▶ _WHAT IS REQUIRED_
Print exactly the lines below between the line containing "Mutant 7 was" and the line containing "T55D overlaid on", counting both of those lines. Leave pictures out.
Start of SOURCE DATA
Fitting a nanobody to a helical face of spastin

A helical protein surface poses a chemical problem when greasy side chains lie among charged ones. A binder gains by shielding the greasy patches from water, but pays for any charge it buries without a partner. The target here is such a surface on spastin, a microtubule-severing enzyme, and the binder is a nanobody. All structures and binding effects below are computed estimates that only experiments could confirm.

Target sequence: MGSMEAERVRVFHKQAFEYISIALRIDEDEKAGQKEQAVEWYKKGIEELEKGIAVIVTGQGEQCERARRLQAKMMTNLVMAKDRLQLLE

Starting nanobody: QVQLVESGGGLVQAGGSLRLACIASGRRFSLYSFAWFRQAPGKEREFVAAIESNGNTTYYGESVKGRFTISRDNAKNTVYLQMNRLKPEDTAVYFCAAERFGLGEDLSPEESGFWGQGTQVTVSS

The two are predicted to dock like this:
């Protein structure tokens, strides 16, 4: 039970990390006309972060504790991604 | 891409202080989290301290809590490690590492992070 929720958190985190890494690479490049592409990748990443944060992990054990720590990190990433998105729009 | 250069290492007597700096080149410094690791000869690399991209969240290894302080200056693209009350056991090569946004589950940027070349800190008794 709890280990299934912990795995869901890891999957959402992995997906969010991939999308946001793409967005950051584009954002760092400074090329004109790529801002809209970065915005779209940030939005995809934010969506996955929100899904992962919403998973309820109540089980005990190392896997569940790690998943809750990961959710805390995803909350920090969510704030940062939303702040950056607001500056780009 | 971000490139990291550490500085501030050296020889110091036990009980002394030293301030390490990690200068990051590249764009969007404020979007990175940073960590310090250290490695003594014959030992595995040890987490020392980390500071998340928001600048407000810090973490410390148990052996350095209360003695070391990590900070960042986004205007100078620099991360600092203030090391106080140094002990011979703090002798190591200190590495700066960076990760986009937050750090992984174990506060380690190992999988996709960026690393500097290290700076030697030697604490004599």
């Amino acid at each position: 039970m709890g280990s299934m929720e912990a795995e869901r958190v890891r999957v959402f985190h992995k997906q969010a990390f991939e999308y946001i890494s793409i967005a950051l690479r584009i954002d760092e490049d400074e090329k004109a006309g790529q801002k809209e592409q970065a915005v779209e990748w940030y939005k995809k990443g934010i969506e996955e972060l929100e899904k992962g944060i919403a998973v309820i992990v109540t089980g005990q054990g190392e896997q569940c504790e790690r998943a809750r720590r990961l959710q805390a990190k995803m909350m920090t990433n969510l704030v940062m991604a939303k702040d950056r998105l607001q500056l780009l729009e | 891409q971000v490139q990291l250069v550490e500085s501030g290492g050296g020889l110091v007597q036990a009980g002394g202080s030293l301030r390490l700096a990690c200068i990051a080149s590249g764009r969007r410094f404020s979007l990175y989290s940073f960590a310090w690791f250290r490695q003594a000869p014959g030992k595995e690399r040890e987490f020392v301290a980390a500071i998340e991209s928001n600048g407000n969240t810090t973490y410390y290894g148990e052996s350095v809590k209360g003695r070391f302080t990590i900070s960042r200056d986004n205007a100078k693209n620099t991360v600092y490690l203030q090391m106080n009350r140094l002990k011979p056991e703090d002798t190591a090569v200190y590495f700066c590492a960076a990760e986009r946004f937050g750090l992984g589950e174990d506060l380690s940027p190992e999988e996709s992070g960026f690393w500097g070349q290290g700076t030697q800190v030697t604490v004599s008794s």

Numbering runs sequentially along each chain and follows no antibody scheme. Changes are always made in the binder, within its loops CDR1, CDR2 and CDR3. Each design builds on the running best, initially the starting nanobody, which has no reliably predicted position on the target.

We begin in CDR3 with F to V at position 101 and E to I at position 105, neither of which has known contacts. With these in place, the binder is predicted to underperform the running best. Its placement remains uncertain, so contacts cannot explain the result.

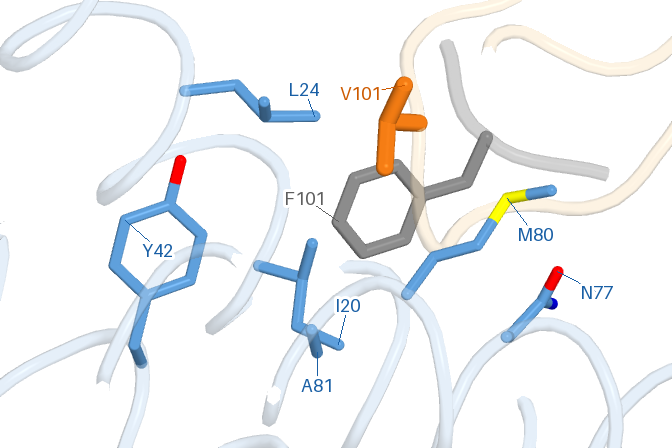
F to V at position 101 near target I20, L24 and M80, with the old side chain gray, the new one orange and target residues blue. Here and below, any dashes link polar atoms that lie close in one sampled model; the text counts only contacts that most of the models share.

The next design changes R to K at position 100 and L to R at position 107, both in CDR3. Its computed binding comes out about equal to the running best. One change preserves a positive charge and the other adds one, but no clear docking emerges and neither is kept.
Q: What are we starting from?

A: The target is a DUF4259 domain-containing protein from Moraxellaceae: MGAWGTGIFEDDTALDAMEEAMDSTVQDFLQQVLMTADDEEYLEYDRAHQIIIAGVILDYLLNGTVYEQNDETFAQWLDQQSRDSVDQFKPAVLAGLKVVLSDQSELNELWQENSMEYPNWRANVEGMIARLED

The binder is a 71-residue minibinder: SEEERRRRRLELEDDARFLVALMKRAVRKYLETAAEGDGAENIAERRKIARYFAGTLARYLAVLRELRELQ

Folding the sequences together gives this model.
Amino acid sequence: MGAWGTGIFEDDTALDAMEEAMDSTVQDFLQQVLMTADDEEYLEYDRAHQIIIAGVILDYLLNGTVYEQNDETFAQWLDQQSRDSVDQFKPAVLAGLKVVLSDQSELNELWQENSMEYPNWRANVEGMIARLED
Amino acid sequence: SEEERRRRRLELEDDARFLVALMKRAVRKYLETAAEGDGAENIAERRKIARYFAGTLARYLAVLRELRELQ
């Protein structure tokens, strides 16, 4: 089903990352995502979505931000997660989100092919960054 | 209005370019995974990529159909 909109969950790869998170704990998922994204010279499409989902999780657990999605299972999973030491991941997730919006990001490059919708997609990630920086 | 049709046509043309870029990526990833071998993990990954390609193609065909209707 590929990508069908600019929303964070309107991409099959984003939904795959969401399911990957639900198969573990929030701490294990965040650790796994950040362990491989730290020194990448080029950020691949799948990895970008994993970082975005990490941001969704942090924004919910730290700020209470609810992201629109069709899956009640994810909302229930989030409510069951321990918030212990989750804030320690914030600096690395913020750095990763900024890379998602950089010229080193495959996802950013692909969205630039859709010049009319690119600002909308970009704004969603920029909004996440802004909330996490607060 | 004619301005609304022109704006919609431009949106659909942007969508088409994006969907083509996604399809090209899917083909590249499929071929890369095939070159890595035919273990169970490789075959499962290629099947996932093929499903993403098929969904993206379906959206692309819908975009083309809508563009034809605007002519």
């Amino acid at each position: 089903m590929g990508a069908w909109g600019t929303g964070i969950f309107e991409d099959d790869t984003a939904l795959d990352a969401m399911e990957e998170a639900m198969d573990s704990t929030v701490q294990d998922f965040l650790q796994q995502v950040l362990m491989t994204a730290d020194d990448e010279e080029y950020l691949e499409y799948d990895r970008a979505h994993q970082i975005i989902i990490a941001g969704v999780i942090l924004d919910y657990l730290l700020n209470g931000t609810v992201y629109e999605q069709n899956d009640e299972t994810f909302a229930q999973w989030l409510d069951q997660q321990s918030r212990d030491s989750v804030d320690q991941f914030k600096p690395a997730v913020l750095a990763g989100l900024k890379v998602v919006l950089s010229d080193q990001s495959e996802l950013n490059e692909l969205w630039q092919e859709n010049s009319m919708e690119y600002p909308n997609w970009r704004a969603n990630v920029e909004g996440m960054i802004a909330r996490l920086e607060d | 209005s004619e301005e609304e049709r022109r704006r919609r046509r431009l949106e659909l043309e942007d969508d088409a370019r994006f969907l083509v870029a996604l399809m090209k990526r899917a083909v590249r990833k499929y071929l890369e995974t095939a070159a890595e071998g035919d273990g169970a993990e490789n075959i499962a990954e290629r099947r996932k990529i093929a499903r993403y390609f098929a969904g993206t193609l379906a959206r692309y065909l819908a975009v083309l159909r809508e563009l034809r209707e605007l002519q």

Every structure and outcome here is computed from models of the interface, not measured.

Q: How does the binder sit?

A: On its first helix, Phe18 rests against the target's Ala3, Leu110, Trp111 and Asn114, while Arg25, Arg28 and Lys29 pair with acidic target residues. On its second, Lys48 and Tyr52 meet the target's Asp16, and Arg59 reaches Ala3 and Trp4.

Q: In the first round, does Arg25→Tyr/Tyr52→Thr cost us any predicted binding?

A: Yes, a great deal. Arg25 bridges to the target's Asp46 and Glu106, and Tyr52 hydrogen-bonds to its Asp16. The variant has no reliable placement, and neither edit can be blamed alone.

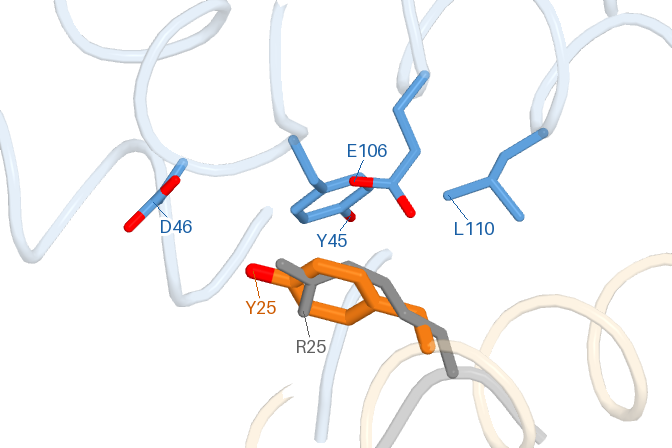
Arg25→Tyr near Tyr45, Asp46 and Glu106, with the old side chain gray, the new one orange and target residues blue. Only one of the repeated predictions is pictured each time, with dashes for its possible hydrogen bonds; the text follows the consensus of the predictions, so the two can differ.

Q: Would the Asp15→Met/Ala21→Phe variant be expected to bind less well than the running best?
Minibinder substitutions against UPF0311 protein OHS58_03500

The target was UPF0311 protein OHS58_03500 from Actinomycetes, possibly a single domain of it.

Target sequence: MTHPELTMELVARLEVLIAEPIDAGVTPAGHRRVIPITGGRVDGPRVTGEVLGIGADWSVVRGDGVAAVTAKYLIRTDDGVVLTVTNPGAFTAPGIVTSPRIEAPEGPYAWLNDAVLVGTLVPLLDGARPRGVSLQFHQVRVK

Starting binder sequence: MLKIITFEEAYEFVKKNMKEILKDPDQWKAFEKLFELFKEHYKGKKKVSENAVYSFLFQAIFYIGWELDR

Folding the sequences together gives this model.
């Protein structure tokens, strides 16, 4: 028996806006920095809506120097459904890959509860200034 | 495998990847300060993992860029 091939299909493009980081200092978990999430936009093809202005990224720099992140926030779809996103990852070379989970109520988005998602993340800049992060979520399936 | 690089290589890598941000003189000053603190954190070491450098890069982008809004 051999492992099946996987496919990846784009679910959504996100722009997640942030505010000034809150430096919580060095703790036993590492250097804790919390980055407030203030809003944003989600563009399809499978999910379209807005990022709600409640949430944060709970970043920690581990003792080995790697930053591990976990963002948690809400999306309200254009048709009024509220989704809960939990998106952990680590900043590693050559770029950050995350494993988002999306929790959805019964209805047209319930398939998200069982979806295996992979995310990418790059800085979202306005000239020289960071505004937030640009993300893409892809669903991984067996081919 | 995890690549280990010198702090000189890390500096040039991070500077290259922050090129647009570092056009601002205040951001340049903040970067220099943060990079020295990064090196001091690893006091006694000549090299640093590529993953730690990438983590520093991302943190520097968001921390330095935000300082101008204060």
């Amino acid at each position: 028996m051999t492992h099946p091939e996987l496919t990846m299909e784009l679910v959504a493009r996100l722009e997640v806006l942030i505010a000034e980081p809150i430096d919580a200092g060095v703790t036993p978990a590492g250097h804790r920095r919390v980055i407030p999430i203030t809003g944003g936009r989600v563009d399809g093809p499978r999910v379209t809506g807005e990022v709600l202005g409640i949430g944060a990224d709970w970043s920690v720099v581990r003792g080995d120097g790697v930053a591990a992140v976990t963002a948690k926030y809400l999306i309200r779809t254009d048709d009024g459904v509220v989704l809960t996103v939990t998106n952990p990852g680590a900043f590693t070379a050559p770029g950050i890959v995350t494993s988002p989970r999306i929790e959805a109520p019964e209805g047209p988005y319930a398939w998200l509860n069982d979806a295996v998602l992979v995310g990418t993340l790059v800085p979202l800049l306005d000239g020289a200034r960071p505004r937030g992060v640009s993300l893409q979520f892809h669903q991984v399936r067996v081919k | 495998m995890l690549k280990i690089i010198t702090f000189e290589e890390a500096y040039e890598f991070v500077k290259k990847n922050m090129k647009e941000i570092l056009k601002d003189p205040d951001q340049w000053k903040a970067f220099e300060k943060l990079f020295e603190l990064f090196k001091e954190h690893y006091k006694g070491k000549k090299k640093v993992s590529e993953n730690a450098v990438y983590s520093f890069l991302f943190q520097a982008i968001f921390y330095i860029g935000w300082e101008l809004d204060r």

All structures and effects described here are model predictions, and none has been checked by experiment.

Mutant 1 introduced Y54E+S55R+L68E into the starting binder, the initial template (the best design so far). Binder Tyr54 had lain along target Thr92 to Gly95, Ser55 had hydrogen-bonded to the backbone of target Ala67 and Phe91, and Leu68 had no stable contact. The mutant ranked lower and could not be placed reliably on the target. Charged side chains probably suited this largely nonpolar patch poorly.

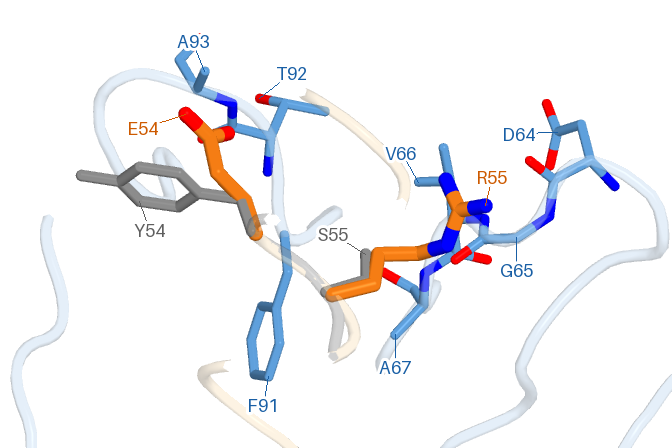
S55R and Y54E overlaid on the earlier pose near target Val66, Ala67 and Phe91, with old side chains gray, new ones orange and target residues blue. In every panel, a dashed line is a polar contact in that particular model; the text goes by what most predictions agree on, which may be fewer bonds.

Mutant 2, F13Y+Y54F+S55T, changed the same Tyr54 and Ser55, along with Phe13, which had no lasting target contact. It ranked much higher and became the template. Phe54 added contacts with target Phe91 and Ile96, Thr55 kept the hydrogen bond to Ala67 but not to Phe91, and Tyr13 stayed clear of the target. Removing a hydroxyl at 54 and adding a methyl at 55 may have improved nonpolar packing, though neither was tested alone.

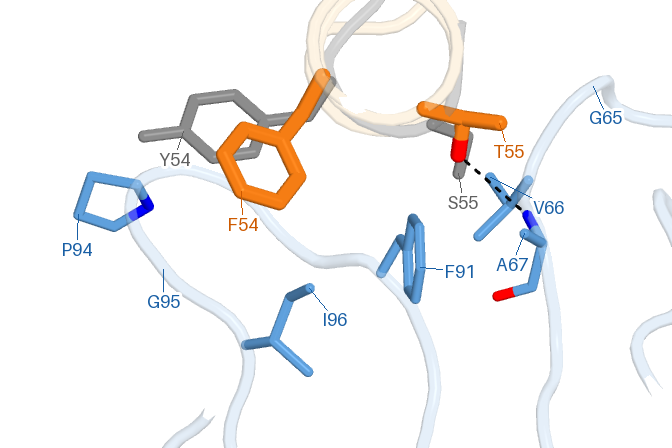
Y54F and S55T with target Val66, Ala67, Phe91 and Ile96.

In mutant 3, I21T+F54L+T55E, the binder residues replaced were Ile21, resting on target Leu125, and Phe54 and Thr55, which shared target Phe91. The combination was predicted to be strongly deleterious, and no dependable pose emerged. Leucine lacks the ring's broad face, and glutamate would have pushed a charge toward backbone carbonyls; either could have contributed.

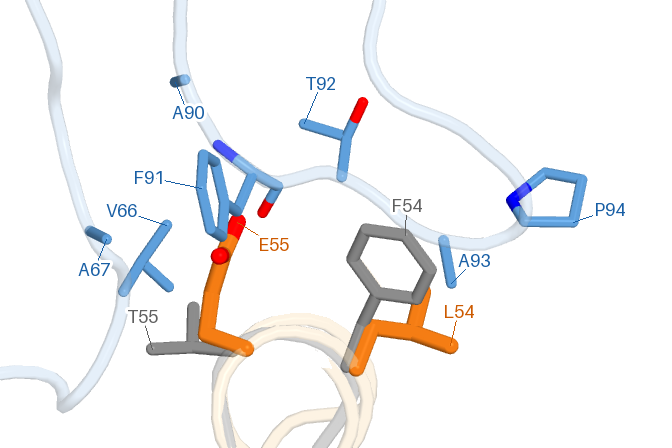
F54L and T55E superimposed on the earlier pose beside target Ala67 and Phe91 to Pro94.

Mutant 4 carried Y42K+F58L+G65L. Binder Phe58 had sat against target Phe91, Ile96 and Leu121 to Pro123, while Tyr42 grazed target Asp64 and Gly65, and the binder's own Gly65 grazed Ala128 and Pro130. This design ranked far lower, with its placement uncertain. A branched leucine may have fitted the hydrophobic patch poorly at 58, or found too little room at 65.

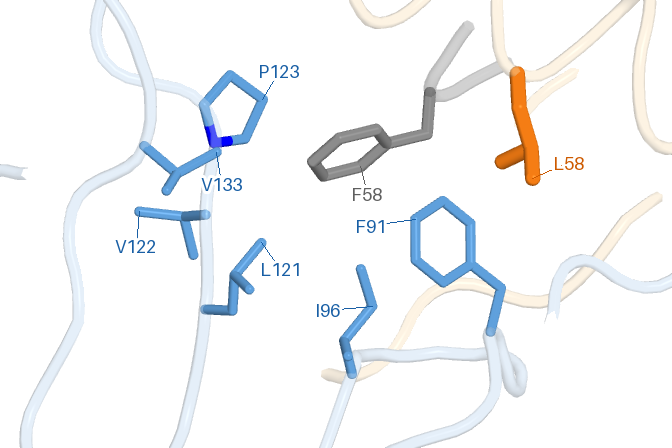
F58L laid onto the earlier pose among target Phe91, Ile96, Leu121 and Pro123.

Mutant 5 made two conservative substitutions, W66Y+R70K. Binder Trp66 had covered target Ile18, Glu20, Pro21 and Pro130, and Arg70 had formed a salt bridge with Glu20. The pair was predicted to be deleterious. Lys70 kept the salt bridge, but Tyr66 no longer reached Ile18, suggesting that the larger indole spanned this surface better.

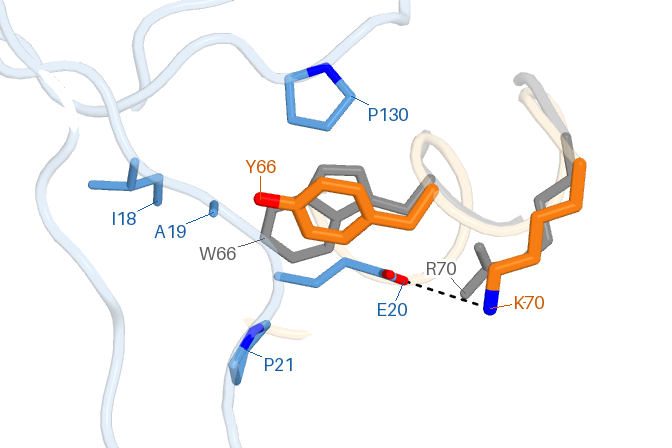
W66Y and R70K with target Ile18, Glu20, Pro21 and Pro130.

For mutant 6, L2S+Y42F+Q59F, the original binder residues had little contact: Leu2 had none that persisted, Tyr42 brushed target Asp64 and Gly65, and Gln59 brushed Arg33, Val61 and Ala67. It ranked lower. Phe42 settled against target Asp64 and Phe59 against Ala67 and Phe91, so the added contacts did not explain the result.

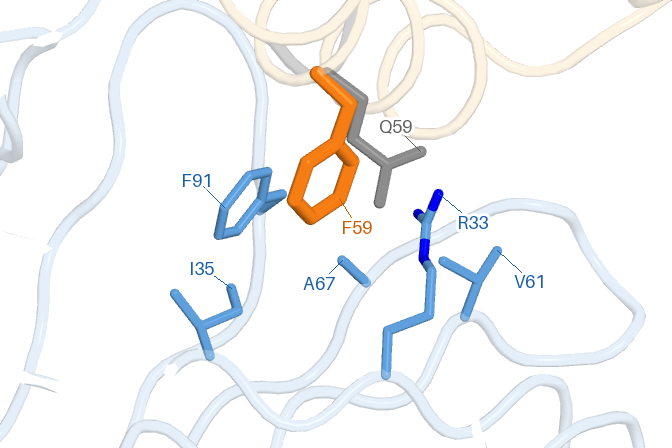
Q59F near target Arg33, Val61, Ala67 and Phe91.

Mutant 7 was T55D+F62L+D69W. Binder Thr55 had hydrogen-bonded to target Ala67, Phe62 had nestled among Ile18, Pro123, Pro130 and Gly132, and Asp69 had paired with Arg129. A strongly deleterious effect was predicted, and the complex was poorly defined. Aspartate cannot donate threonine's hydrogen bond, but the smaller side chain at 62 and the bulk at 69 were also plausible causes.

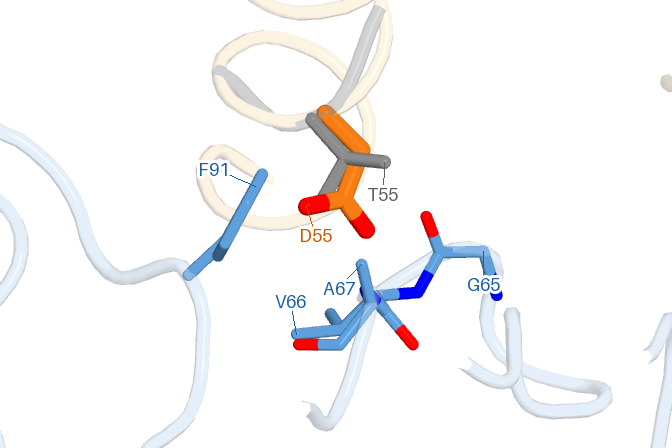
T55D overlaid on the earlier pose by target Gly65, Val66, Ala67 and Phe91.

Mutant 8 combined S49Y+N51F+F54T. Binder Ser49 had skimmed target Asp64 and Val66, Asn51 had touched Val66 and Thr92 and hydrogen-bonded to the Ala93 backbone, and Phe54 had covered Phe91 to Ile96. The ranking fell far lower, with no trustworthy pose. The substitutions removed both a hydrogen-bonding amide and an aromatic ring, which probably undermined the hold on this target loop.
End of SOURCE DATA
▶ _OUTPUT_
Mutant 7 was T55D+F62L+D69W. Binder Thr55 had hydrogen-bonded to target Ala67, Phe62 had nestled among Ile18, Pro123, Pro130 and Gly132, and Asp69 had paired with Arg129. A strongly deleterious effect was predicted, and the complex was poorly defined. Aspartate cannot donate threonine's hydrogen bond, but the smaller side chain at 62 and the bulk at 69 were also plausible causes.

T55D overlaid on the earlier pose by target Gly65, Val66, Ala67 and Phe91.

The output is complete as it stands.